In some men, however, the cancer continues to grow, spreading throughout the prostate and beyond. If higher doses of radiation are necessary, it can damage the rest of the body if not carefully targeted. That led NewYork-Presbyterian and Weill Cornell Medicine physicians to a new strategy: combine a radioisotope with a small molecule that binds to PSMA. This therapy would enable physicians to specifically target the PSMA-expressing cancer and minimize damage to healthy organs and tissue.

In January, Dr. Tagawa and his team began conducting trials in which patients are injected with this highly targeted form of radiation therapy. The radioactive particle known as lutetium-177, or Lu-177, is attached to a small molecule called 617 — the PSMA-seeking missile. The duo is then injected into the bloodstream of men with metastatic prostate cancer. Successive groups of patients will continue to get ever-higher doses for better results.

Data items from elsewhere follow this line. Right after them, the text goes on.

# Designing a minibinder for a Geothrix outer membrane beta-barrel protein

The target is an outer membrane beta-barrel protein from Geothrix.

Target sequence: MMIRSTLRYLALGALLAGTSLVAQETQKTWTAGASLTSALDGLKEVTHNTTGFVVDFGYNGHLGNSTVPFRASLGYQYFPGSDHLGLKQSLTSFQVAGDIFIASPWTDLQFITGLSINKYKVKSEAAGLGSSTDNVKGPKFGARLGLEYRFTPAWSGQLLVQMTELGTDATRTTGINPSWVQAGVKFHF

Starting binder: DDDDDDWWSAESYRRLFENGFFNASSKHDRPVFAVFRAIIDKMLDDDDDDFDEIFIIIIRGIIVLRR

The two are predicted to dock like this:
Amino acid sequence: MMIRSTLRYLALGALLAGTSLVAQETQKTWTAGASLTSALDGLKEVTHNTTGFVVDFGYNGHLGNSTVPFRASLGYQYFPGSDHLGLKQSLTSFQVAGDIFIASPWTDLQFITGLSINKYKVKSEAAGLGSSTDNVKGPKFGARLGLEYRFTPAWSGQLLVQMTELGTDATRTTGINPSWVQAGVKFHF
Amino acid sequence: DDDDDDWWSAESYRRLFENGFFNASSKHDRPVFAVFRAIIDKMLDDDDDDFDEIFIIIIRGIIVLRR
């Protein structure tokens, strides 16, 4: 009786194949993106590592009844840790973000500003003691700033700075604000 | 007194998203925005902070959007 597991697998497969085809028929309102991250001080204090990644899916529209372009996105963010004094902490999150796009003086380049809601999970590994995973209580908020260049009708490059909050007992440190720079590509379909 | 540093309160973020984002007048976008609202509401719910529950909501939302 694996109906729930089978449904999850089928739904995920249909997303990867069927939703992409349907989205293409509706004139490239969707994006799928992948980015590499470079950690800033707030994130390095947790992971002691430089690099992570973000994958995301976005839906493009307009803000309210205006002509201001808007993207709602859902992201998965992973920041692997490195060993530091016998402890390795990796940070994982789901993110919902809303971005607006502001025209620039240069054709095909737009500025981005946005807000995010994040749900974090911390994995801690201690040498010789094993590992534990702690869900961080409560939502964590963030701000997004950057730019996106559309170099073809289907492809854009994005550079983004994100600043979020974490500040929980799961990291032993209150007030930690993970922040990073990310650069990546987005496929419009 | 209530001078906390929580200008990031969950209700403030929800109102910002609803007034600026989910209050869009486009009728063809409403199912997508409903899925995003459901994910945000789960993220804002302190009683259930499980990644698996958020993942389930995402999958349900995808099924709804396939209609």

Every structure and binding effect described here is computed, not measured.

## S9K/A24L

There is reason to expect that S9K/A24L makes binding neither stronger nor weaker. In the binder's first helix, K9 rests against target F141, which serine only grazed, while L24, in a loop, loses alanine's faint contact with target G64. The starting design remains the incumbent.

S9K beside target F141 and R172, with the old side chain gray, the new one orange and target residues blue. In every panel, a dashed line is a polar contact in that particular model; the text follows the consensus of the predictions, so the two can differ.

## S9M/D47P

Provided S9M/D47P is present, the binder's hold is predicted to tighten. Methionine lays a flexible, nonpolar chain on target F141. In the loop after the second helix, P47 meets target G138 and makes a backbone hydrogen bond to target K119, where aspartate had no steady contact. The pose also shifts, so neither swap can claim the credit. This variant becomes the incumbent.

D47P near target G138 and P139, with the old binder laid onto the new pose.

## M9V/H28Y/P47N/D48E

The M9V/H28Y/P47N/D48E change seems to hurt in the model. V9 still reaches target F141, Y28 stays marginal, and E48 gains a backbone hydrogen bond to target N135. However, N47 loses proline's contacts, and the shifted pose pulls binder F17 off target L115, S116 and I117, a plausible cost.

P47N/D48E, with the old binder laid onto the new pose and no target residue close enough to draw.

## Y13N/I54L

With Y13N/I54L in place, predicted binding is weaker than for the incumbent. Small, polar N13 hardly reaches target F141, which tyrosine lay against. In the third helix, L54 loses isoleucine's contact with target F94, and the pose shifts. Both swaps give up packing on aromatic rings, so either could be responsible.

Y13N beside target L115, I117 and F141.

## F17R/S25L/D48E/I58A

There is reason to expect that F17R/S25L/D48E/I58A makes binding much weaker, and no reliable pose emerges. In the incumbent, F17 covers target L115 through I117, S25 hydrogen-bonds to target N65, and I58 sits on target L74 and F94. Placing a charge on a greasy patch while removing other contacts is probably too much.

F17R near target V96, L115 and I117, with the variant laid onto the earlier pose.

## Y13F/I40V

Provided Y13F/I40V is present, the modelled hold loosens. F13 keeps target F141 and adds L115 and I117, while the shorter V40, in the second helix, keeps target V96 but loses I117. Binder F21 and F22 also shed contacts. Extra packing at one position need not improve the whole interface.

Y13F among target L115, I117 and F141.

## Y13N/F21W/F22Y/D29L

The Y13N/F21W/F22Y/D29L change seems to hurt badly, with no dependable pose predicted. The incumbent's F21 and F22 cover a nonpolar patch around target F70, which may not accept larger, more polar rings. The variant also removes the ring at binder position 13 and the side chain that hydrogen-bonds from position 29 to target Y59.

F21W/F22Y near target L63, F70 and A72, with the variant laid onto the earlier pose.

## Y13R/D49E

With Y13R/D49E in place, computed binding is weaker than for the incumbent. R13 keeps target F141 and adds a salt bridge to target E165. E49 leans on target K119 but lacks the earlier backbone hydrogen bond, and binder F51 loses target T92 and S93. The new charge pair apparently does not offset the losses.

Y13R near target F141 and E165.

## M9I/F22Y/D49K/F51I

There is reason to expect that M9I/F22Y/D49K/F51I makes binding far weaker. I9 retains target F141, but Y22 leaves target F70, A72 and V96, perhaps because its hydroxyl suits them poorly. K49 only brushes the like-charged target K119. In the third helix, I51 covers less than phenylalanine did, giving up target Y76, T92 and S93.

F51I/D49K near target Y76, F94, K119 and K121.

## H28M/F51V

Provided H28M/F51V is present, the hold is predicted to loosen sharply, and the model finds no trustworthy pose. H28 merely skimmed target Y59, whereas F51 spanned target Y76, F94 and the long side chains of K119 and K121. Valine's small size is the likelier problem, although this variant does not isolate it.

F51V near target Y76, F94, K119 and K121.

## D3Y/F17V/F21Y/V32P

“We’ll keep going up until we start to see any significant side effects,” says Dr. Tagawa. “In theory, we can even try attaching both radiation and a drug.”

Some refer to this type of high-tech cancer treatment as “personalized medicine.” Dr. Tagawa prefers “precision medicine.”

“In a way, this would be the most tumor-targeted treatment out there — only going to places where PSMA exists,” says Dr. Tagawa. “And the nice thing about prostate cancer is that it’s pretty much the only site in the body with a significant amount of PSMA.”

Better still, Dr. Tagawa says that theoretically, using anti-PSMA carriers and PSMA-sensitive radioisotopes to seek and destroy tumor cells should work for 90 percent of patients.

“As long as we can get a high enough dose of radiation to the tumor, the cell will die and we can avoid the rest of the body,” he explains. “This is going to help a lot of people around the world.”